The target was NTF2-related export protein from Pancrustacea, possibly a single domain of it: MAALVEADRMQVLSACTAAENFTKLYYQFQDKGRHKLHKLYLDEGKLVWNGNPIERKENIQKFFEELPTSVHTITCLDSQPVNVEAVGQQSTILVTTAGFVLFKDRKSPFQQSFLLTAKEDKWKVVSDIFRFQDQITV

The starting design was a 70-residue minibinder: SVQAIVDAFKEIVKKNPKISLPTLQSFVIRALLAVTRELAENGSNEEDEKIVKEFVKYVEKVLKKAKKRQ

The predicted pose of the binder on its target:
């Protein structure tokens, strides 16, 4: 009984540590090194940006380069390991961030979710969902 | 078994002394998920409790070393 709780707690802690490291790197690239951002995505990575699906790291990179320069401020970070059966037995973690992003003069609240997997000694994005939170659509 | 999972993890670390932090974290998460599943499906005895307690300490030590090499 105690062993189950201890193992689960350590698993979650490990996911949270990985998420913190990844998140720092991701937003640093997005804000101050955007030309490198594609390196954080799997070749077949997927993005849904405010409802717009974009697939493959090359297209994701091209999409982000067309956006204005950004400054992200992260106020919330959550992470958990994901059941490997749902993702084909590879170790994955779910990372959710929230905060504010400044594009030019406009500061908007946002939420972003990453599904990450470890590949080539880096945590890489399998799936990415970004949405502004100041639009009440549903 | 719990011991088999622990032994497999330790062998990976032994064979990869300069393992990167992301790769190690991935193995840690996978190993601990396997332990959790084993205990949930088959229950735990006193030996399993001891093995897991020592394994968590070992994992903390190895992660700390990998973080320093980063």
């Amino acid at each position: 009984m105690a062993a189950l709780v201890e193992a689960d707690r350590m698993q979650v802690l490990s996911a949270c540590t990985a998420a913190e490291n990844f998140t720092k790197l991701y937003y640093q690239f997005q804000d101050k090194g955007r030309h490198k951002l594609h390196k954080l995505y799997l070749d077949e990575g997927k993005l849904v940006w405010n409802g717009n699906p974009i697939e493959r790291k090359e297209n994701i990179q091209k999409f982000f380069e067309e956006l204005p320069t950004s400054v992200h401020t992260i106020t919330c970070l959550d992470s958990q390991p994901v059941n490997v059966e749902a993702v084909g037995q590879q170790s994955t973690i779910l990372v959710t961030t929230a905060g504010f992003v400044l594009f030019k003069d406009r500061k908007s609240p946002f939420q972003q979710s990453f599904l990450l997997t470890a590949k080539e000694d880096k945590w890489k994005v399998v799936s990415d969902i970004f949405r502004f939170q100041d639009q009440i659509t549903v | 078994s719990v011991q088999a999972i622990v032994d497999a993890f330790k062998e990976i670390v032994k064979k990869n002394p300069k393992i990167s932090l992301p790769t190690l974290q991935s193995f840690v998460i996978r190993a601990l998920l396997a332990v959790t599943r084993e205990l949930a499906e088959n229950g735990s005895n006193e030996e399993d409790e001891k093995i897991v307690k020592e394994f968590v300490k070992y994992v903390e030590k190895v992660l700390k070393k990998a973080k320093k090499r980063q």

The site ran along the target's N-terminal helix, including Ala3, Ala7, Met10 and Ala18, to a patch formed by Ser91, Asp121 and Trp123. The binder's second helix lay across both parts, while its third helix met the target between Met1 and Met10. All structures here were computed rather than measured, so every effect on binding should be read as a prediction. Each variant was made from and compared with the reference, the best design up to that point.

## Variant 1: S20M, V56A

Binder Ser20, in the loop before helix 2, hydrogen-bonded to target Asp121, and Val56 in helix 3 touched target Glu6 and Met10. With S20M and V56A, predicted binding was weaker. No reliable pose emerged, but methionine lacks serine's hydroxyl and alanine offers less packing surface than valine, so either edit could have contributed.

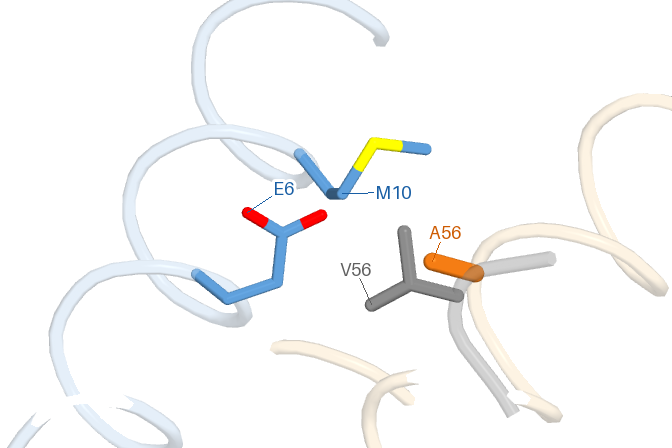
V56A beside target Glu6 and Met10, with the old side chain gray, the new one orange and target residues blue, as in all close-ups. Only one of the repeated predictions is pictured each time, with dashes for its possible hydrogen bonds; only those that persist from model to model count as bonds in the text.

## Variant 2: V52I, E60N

**Task description**
Exactly as written, reproduce all of the entries while dropping the pictures.

**Result of this task**
The target was NTF2-related export protein from Pancrustacea, possibly a single domain of it: MAALVEADRMQVLSACTAAENFTKLYYQFQDKGRHKLHKLYLDEGKLVWNGNPIERKENIQKFFEELPTSVHTITCLDSQPVNVEAVGQQSTILVTTAGFVLFKDRKSPFQQSFLLTAKEDKWKVVSDIFRFQDQITV

The starting design was a 70-residue minibinder: SVQAIVDAFKEIVKKNPKISLPTLQSFVIRALLAVTRELAENGSNEEDEKIVKEFVKYVEKVLKKAKKRQ

The predicted pose of the binder on its target:
């Protein structure tokens, strides 16, 4: 009984540590090194940006380069390991961030979710969902 | 078994002394998920409790070393 709780707690802690490291790197690239951002995505990575699906790291990179320069401020970070059966037995973690992003003069609240997997000694994005939170659509 | 999972993890670390932090974290998460599943499906005895307690300490030590090499 105690062993189950201890193992689960350590698993979650490990996911949270990985998420913190990844998140720092991701937003640093997005804000101050955007030309490198594609390196954080799997070749077949997927993005849904405010409802717009974009697939493959090359297209994701091209999409982000067309956006204005950004400054992200992260106020919330959550992470958990994901059941490997749902993702084909590879170790994955779910990372959710929230905060504010400044594009030019406009500061908007946002939420972003990453599904990450470890590949080539880096945590890489399998799936990415970004949405502004100041639009009440549903 | 719990011991088999622990032994497999330790062998990976032994064979990869300069393992990167992301790769190690991935193995840690996978190993601990396997332990959790084993205990949930088959229950735990006193030996399993001891093995897991020592394994968590070992994992903390190895992660700390990998973080320093980063």
């Amino acid at each position: 009984m105690a062993a189950l709780v201890e193992a689960d707690r350590m698993q979650v802690l490990s996911a949270c540590t990985a998420a913190e490291n990844f998140t720092k790197l991701y937003y640093q690239f997005q804000d101050k090194g955007r030309h490198k951002l594609h390196k954080l995505y799997l070749d077949e990575g997927k993005l849904v940006w405010n409802g717009n699906p974009i697939e493959r790291k090359e297209n994701i990179q091209k999409f982000f380069e067309e956006l204005p320069t950004s400054v992200h401020t992260i106020t919330c970070l959550d992470s958990q390991p994901v059941n490997v059966e749902a993702v084909g037995q590879q170790s994955t973690i779910l990372v959710t961030t929230a905060g504010f992003v400044l594009f030019k003069d406009r500061k908007s609240p946002f939420q972003q979710s990453f599904l990450l997997t470890a590949k080539e000694d880096k945590w890489k994005v399998v799936s990415d969902i970004f949405r502004f939170q100041d639009q009440i659509t549903v | 078994s719990v011991q088999a999972i622990v032994d497999a993890f330790k062998e990976i670390v032994k064979k990869n002394p300069k393992i990167s932090l992301p790769t190690l974290q991935s193995f840690v998460i996978r190993a601990l998920l396997a332990v959790t599943r084993e205990l949930a499906e088959n229950g735990s005895n006193e030996e399993d409790e001891k093995i897991v307690k020592e394994f968590v300490k070992y994992v903390e030590k190895v992660l700390k070393k990998a973080k320093k090499r980063q």

The site ran along the target's N-terminal helix, including Ala3, Ala7, Met10 and Ala18, to a patch formed by Ser91, Asp121 and Trp123. The binder's second helix lay across both parts, while its third helix met the target between Met1 and Met10. All structures here were computed rather than measured, so every effect on binding should be read as a prediction. Each variant was made from and compared with the reference, the best design up to that point.

## Variant 1: S20M, V56A

Binder Ser20, in the loop before helix 2, hydrogen-bonded to target Asp121, and Val56 in helix 3 touched target Glu6 and Met10. With S20M and V56A, predicted binding was weaker. No reliable pose emerged, but methionine lacks serine's hydroxyl and alanine offers less packing surface than valine, so either edit could have contributed.

V56A beside target Glu6 and Met10, with the old side chain gray, the new one orange and target residues blue, as in all close-ups. Only one of the repeated predictions is pictured each time, with dashes for its possible hydrogen bonds; only those that persist from model to model count as bonds in the text.

## Variant 2: V52I, E60N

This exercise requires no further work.